When I was growing up in Nebraska, my family was famous for always telling its young, “Never write something you don’t want read out loud to the rest of the world.”
That sort of advice, bundled in a warning, and wrapped in a grin and punctuated by a pointing finger, was daunting for a group of nine-year-old cousins to comprehend as we scrawled our names in crayon on a Big Chief pencil tablet.
As the publisher of GO INSIDE Magazine, I am amazed how many of my authors over the years have written to me years after the publication of their work to either have their article deleted — because they changed their mind and no longer feel that way
— or because they didn’t want anyone doing a Google search on their name to find the article they wrote “way back when” when they apply for a job.
As if urged on by my Midwestern DNA, I pull out my wagging finger and my virtual GRIN and I calmly tell those authors we do not “unpublish” articles and we do not delete or add-to an author’s byline after publication.
Articles are frozen moments in time — even on the web — and that reliability and predictability that what is published stays published and unchanged is a sacred covenant between a publisher and an author and a reader that must never be abridged or broken. I often get a response back from those authors who either say, “You are not The New York Times so delete my article.”
Or, “I can’t have my employer reading that, can’t you just use my middle name instead of my first name to hide my identity?” My answer to them is it doesn’t matter if we are The New York Times or Time Magazine or Big Billy’s Boobies Blog
— publication is an event in time that can never be changed or you are not honoring history or the intention of preserving the record.
An author’s words become larger than the author after publication. An author’s words belong to the intellectual world and the universal community of mind. My response rarely assuages those authors so I offer them the opportunity to recant their own work in print right next to their original article. They can write on-the-record how they have changed their mind and why they no longer believe or support their original arguments.
That sort of self-repudiation of the former being is always sad because there is no graceful way to remove the power of the original published impulse, but that doesn’t stop authors from trying to set their current table right by disavowing the facts of their past. “Own Your Words.”

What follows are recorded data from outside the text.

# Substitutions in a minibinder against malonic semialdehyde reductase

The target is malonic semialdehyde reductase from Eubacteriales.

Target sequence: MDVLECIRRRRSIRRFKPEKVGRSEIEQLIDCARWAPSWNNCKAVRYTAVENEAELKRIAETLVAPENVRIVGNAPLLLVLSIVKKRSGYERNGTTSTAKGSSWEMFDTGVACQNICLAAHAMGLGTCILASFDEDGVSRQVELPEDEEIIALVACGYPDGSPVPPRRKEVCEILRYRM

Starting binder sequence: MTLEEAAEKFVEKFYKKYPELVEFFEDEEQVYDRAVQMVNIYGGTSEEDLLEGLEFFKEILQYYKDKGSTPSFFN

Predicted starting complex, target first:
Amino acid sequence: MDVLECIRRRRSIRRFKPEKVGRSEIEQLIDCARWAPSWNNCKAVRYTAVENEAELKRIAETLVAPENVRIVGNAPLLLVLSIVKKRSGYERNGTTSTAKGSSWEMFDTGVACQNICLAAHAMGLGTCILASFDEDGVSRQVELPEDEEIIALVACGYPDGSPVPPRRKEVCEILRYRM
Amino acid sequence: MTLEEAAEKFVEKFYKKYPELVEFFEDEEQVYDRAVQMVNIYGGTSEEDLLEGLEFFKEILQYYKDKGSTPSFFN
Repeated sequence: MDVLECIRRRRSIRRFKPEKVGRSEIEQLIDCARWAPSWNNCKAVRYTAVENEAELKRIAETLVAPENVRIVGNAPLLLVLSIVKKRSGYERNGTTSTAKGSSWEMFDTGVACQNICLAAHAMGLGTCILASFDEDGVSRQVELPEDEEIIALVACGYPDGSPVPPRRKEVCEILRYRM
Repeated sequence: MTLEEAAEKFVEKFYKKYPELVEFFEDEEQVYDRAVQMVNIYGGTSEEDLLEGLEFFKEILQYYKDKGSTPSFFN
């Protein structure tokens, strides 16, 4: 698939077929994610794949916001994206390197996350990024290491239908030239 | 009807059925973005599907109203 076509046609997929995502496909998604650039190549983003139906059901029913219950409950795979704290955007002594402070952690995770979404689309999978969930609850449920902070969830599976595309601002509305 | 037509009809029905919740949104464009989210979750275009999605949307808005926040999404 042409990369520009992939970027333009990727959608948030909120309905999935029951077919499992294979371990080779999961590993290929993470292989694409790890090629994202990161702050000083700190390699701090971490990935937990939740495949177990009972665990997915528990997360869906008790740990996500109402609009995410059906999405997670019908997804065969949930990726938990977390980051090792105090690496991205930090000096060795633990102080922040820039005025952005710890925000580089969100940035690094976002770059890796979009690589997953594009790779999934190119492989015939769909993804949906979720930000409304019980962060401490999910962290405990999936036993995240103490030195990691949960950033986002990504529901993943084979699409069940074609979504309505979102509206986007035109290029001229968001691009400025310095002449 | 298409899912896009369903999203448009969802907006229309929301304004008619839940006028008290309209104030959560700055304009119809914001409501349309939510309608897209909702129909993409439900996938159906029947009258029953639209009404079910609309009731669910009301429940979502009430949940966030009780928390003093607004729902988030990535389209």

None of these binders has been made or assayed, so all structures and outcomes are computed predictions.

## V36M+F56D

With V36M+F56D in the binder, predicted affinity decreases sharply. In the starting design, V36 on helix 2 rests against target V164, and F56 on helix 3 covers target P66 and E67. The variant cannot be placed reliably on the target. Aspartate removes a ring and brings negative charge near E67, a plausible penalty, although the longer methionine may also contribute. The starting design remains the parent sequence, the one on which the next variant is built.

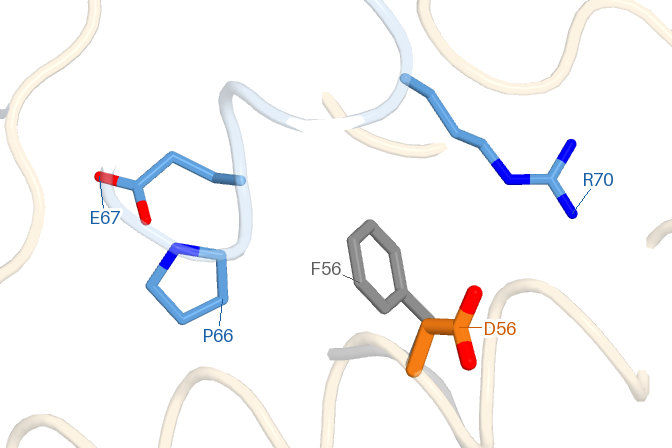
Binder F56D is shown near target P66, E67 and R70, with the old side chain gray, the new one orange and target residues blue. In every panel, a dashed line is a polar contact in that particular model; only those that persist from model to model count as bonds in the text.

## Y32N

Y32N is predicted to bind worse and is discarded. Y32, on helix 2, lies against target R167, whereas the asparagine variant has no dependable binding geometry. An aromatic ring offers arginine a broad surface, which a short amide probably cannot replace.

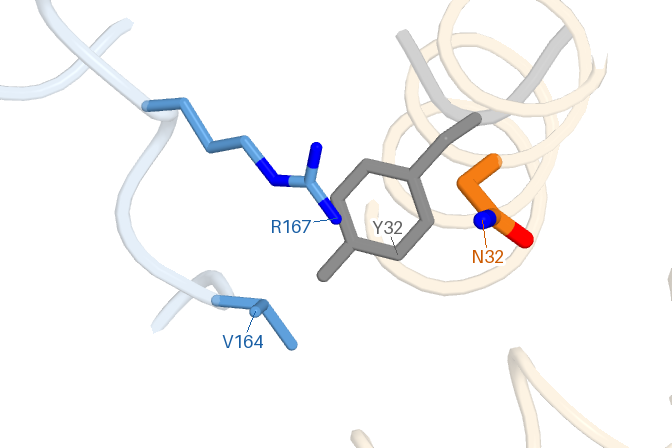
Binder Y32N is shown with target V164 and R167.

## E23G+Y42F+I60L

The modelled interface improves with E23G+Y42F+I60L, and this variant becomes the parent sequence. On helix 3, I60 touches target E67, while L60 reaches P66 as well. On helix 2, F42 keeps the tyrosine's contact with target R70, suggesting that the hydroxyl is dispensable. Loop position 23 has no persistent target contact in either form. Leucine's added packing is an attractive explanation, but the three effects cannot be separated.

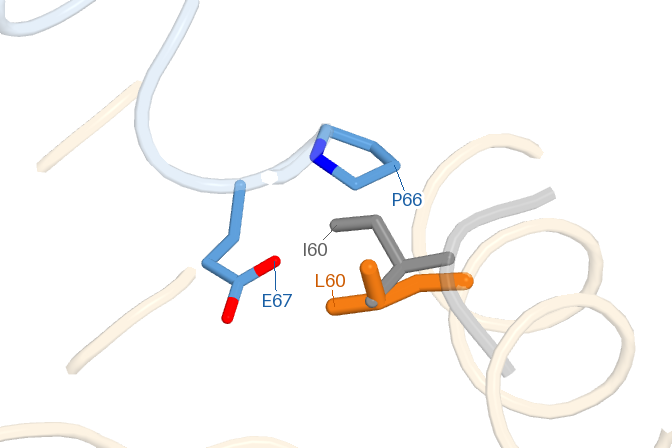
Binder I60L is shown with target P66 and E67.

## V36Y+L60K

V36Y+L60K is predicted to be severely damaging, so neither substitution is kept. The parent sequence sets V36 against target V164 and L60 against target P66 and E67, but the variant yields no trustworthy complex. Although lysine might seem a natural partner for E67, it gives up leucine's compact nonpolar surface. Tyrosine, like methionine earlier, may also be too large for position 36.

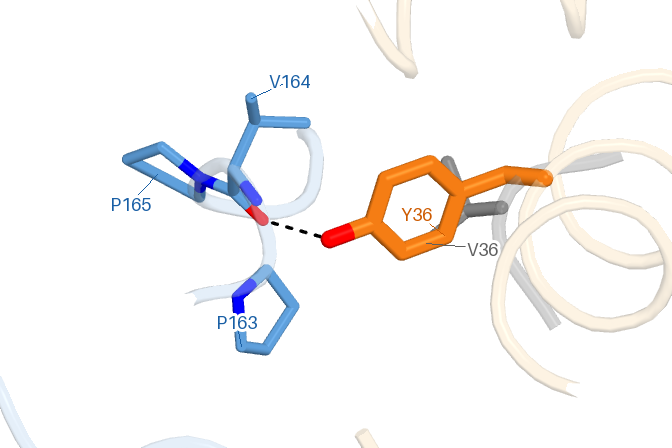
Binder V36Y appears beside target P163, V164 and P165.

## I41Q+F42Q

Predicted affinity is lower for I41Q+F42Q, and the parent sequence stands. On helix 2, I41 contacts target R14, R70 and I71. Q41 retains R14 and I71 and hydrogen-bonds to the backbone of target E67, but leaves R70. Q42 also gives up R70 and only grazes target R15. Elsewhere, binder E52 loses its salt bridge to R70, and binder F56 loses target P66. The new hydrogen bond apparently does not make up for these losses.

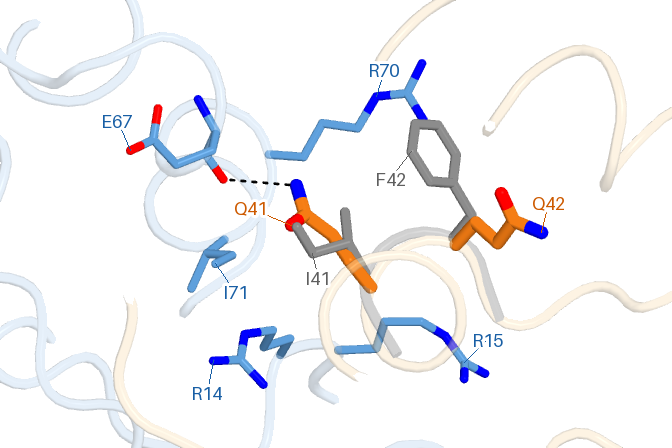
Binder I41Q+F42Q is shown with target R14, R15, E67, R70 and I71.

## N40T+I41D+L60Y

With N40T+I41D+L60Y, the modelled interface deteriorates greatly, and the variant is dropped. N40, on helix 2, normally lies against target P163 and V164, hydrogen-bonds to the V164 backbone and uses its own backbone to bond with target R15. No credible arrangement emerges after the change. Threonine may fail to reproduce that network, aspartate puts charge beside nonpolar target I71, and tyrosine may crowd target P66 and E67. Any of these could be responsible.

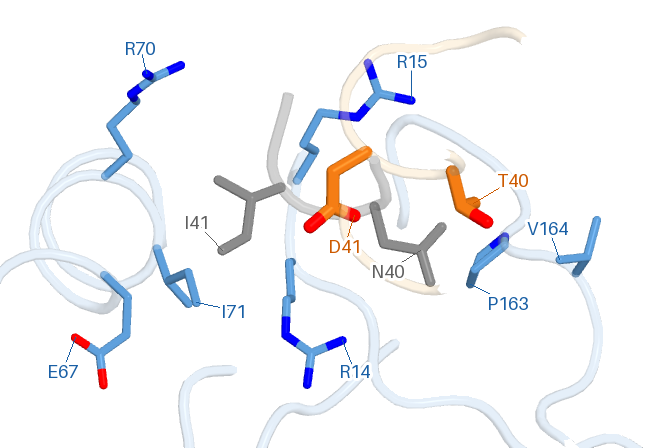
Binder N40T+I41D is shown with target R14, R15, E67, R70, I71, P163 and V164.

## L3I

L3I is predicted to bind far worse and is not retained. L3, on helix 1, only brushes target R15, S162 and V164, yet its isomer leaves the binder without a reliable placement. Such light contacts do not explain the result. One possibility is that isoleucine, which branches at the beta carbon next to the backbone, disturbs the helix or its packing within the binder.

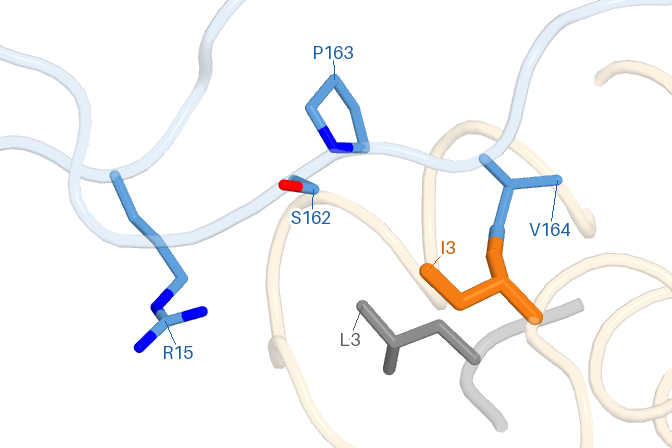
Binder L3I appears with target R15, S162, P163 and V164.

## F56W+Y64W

That’s what I remind all my GO INSIDE Magazine authors and I also share that publication mantra with my students and my friends and my associates and anyone else who chooses to publish their private thoughts on the web, because once you set down those ideas for eyes and ears other than your own, the power of the pen, the swoosh of a sharpened and gleaming, mightier, sword, can never be recalled to its sheath by wishing or be made duller by the regret of fleeting circumstance.